Karyotypic Flexibility of the Complex Cancer Genome and the Role of Polyploidization in Maintenance of Structural Integrity of Cancer Chromosomes

Cancers 2020, 12(3), 591; https://doi.org/10.3390/cancers12030591
by Christina Raftopoulou 1, Fani-Marlen Roumelioti 1, Eleni Dragona 1, Stefanie Gimelli 2, Frédérique Sloan-Béna 2, Vasilis Gorgoulis 3, Stylianos E. Antonarakis 2 and Sarantis Gagos 1,*
Reviewer 1: Anonymous
Reviewer 2: Anonymous
Reviewer 3: Anonymous
Cancers 2020, 12(3), 591; https://doi.org/10.3390/cancers12030591
Submission received: 6 February 2020 / Revised: 2 March 2020 / Accepted: 3 March 2020 / Published: 5 March 2020
(This article belongs to the Special Issue DNA Damage in Cancer)

Round 1

Reviewer 1 Report

Manuscript by Raftopoulou et al showed cancer genome instability and alterations in cytogenetic levels. This manuscript contains many beautiful images and strong analysis. I am simply impressed. I believe this is one of the best manuscript I reviewed recently. I have no major comments before publications. Great research.

Author Response

We cordially thank the reviewer for the very positive response.

Reviewer 2 Report

This manuscript briefly depicts karyotypic flexibility of the complex cancer genome and the role of polyploidization in maintenance of structural integrity of cancer chromosomes. The manuscript is suitable for publication in the cancers.

Comment 1

This article is well written. It provides in-depth discussion among cancer genome and the role of polyploidization in maintenance of structural integrity of cancer chromosomes. The information obtained from cancer genome and structural integrity of cancer chromosomes will help us understand cancer. However, some of sentences are redundant, it has to be more concise and accurately reflect the points discussed.

Comment 2

It is noted that your manuscript needs careful editing for references.

Comment 3

The figure is too small. Like Fig 1 B, I can’t even watch it clearly.

The manuscript is suitable for publication in the cancers. However, it needs careful editing by author about manuscript format.

Author Response

Comment 1

This article is well written. It provides in-depth discussion among cancer genome and the role of polyploidization in maintenance of structural integrity of cancer chromosomes. The information obtained from cancer genome and structural integrity of cancer chromosomes will help us understand cancer. However, some of sentences are redundant, it has to be more concise and accurately reflect the points discussed.

We thank the reviewer for constructive comments. In the revised version we have omitted the redundant sentences from Lines: 236-238, Lines: 307-308, Lines: 315-316, and Lines: 325-327

Comment 2

It is noted that your manuscript needs careful editing for references.

All references in the revised text are double-checked. And double numbering is corrected in the revised manuscript.

Comment 3

The figure is too small. Like Fig 1 B, I can’t even watch it clearly.
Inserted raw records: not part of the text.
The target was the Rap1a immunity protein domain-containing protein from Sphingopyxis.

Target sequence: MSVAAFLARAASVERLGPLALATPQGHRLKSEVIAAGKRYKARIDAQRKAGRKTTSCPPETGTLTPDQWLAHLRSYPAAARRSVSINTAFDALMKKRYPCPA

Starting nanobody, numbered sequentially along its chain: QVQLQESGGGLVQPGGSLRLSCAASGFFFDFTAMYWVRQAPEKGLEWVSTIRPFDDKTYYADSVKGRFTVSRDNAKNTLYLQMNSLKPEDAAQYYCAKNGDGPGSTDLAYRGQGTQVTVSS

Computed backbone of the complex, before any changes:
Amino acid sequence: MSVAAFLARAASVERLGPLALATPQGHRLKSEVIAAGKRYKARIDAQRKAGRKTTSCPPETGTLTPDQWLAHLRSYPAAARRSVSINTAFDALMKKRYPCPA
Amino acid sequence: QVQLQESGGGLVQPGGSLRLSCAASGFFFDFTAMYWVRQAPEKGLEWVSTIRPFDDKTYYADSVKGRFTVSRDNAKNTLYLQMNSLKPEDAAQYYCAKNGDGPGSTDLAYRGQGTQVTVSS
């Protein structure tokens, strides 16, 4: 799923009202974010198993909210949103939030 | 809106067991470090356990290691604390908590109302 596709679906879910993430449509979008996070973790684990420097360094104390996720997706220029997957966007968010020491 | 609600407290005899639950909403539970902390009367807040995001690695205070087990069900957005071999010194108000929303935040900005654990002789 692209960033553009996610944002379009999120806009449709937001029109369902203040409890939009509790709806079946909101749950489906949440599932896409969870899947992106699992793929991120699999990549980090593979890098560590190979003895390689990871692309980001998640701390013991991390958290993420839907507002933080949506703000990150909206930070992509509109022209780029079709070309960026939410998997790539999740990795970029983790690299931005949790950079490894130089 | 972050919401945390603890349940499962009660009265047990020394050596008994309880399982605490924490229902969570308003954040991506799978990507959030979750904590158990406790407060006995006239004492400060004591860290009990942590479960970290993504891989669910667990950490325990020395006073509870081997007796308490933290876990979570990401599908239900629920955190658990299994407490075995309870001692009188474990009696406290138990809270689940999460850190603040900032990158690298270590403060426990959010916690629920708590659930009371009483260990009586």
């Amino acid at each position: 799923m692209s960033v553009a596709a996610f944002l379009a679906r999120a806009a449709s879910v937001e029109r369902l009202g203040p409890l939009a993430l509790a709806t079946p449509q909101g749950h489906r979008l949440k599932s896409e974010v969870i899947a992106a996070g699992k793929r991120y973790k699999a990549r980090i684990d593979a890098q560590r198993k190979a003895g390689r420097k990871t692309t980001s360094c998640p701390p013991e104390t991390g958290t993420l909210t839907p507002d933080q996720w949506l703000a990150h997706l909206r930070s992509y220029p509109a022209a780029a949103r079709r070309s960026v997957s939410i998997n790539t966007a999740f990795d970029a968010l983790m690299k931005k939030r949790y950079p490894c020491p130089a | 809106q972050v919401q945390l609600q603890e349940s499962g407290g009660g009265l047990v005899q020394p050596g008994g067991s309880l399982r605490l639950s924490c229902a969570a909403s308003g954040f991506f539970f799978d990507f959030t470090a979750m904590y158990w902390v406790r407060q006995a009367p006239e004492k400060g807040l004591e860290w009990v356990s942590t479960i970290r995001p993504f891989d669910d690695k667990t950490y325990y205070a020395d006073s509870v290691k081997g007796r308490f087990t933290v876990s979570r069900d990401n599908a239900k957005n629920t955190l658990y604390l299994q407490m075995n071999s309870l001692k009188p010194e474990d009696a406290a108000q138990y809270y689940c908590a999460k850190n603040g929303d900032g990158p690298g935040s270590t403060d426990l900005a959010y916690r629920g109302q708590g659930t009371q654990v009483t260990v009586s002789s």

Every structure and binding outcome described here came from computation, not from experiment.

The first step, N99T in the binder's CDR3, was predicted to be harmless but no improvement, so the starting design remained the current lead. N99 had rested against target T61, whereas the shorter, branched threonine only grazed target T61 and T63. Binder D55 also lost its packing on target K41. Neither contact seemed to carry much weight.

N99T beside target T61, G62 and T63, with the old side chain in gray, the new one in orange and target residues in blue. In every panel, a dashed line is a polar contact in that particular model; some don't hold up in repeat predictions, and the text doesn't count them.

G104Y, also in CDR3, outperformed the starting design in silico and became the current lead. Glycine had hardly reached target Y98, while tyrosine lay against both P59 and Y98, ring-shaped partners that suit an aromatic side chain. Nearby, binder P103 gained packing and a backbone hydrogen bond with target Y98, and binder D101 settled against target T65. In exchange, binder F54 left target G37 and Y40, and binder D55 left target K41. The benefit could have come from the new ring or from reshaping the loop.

In the revised version we uploaded original high-resolution Figures that are appropriate for publication. We also made some minor revisions in Figures 1 and 3 to read better.

Reviewer 3 Report

Review

Cancers-726776

“Karyotypic flexibility of the complex cancer genome and the role of polyploidization in maintenance of structural integrity of cancer chromosomes”

Raftopoulou et al.

 

Dear Editor,

Thank you very much for considering my expertise in the revision process of the article; “Karyotypic flexibility of the complex cancer genome and the role of polyploidization in maintenance of structural integrity of cancer chromosomes submitted for publication in the Cancers journal.
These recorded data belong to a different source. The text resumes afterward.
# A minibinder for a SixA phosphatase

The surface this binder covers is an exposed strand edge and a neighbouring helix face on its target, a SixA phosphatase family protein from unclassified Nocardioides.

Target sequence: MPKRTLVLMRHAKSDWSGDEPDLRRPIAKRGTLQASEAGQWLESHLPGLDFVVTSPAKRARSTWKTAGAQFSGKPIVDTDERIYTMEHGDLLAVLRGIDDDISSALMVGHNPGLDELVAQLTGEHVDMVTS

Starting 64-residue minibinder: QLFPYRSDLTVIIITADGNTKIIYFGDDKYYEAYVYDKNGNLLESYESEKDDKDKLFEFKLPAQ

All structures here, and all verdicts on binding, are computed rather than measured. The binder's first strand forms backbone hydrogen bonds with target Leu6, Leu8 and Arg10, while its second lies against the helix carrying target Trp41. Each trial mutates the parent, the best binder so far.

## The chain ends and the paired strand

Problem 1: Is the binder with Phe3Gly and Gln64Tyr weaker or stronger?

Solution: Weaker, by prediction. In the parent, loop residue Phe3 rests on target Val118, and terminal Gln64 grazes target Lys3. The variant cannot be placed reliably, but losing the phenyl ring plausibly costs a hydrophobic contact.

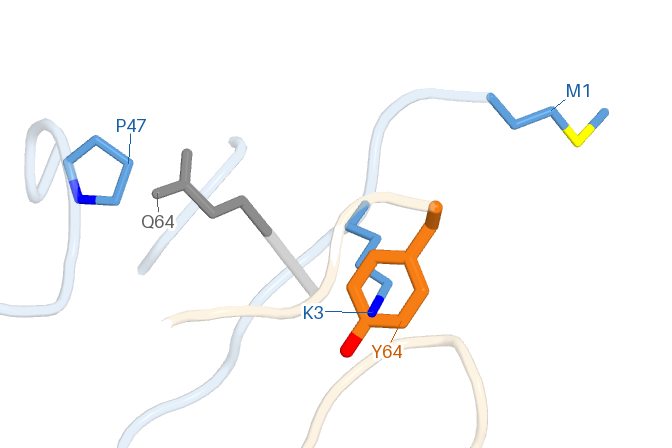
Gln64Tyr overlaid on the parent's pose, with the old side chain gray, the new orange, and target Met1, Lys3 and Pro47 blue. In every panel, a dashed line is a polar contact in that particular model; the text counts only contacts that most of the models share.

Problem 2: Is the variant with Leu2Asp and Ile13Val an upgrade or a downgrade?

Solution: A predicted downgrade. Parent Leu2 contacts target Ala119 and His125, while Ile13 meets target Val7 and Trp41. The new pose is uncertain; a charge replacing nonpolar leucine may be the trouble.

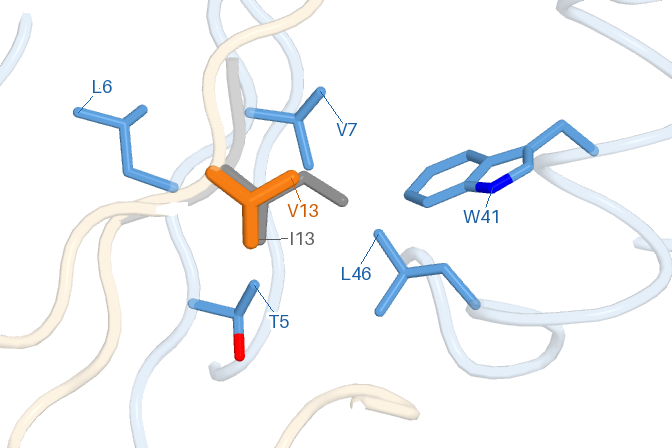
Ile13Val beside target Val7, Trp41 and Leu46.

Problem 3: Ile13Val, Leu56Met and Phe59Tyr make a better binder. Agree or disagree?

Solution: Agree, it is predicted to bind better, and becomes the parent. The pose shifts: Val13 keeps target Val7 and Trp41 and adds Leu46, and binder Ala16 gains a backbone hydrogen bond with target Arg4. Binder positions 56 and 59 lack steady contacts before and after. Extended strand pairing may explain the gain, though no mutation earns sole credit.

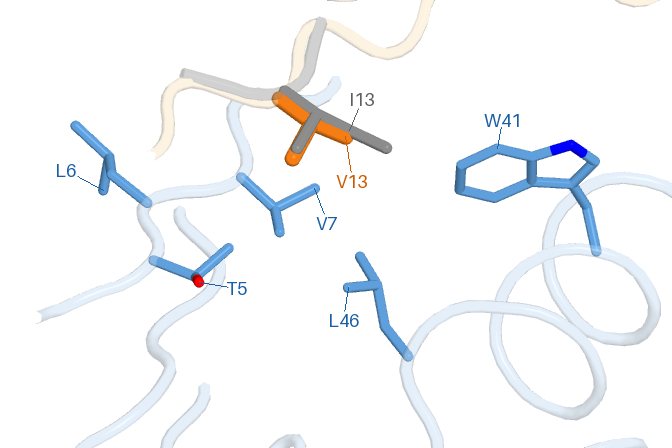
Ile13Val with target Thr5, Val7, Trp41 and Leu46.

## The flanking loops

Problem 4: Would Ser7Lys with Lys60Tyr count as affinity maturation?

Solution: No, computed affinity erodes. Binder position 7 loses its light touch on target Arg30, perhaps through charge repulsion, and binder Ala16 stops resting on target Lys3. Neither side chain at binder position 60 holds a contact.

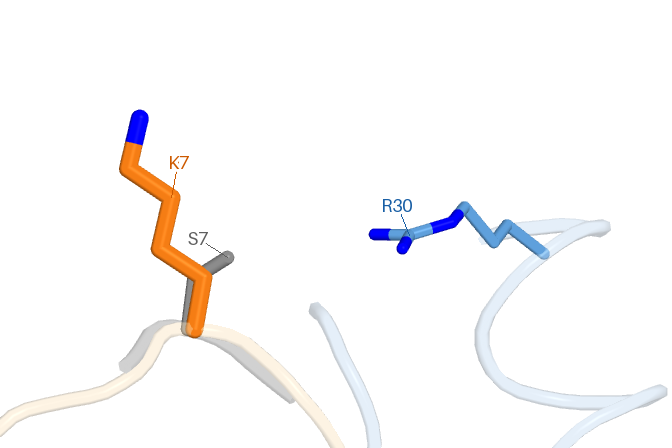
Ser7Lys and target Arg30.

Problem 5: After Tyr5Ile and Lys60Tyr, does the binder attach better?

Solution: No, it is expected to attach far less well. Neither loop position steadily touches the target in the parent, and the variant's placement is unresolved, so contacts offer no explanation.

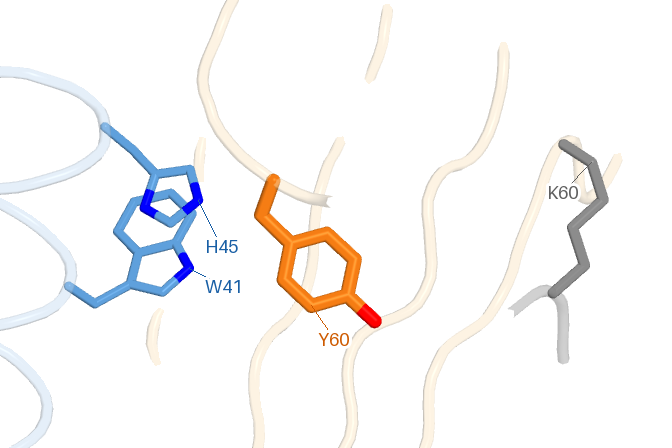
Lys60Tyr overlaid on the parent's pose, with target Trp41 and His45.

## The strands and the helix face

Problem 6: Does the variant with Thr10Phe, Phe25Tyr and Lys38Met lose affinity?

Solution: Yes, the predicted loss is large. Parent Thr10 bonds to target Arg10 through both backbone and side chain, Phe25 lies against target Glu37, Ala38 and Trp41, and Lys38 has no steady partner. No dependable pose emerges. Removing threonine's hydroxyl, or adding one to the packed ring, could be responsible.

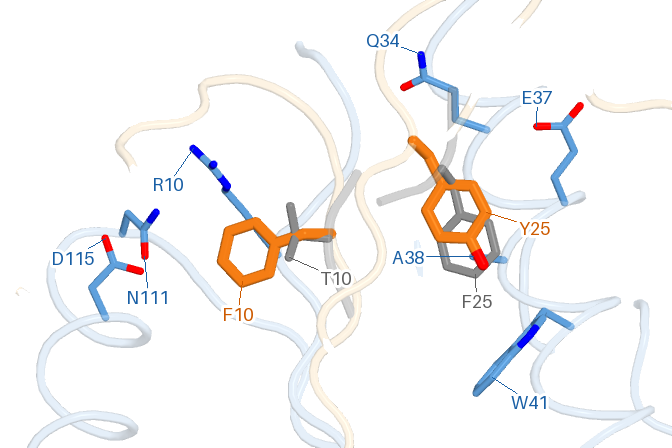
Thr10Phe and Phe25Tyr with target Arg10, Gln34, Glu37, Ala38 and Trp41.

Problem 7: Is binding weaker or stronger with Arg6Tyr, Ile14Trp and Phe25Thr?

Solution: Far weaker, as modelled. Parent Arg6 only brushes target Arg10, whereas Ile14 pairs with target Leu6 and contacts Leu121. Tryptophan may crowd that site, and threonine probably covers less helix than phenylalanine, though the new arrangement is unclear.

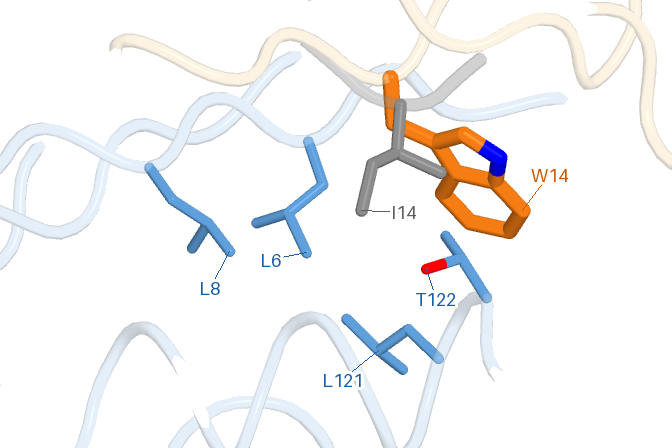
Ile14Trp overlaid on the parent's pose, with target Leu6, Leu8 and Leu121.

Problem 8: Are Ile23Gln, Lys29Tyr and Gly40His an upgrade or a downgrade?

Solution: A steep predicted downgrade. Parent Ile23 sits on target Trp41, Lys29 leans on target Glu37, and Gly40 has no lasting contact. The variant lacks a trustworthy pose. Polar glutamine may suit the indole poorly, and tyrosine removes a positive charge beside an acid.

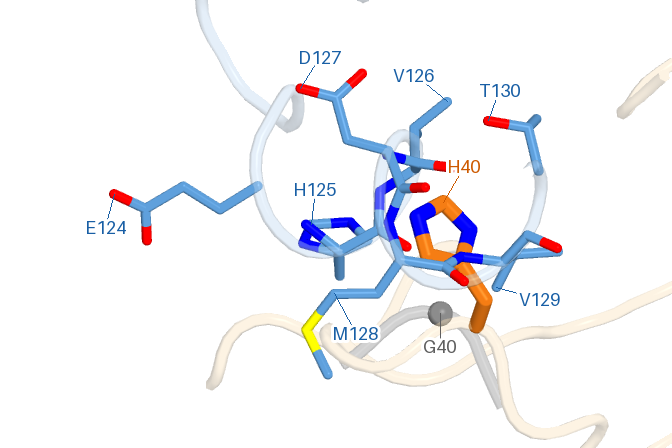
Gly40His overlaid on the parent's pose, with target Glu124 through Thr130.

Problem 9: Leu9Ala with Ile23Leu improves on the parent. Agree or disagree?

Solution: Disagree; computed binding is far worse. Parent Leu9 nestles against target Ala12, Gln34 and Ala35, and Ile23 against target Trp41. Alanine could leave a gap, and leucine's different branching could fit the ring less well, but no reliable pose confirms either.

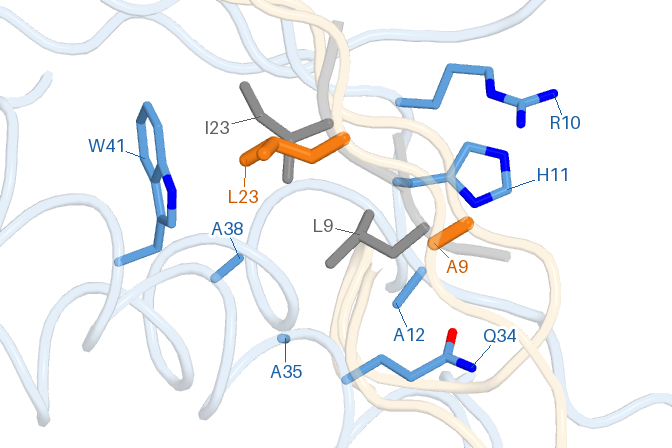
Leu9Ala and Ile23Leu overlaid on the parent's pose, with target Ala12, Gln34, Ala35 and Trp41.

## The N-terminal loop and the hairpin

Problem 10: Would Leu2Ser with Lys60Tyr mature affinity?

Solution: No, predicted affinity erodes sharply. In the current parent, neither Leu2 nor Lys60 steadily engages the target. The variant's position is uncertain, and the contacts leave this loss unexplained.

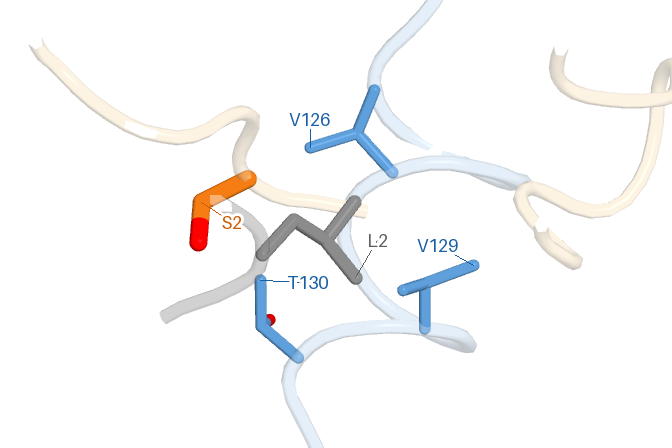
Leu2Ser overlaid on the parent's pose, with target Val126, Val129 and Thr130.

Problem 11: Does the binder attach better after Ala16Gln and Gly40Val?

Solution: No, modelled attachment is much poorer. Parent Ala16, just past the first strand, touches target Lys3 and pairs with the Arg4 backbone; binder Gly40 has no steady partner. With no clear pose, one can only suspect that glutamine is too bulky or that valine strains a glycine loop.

In the following article authors are trying to identify patterns of genome evolution in cancer cells driven by oncogene-replication stress, telomere dysfunction, or genotoxic therapeutic interventions. In order to achieve this, authors have examined five karyotypically-diverse clones of osteosarcoma cell line- U2-OS, by applying advance cytogenetic techniques such as mFISH/SKY molecular karyotyping, combined with inverted DAPI banding and aCGH.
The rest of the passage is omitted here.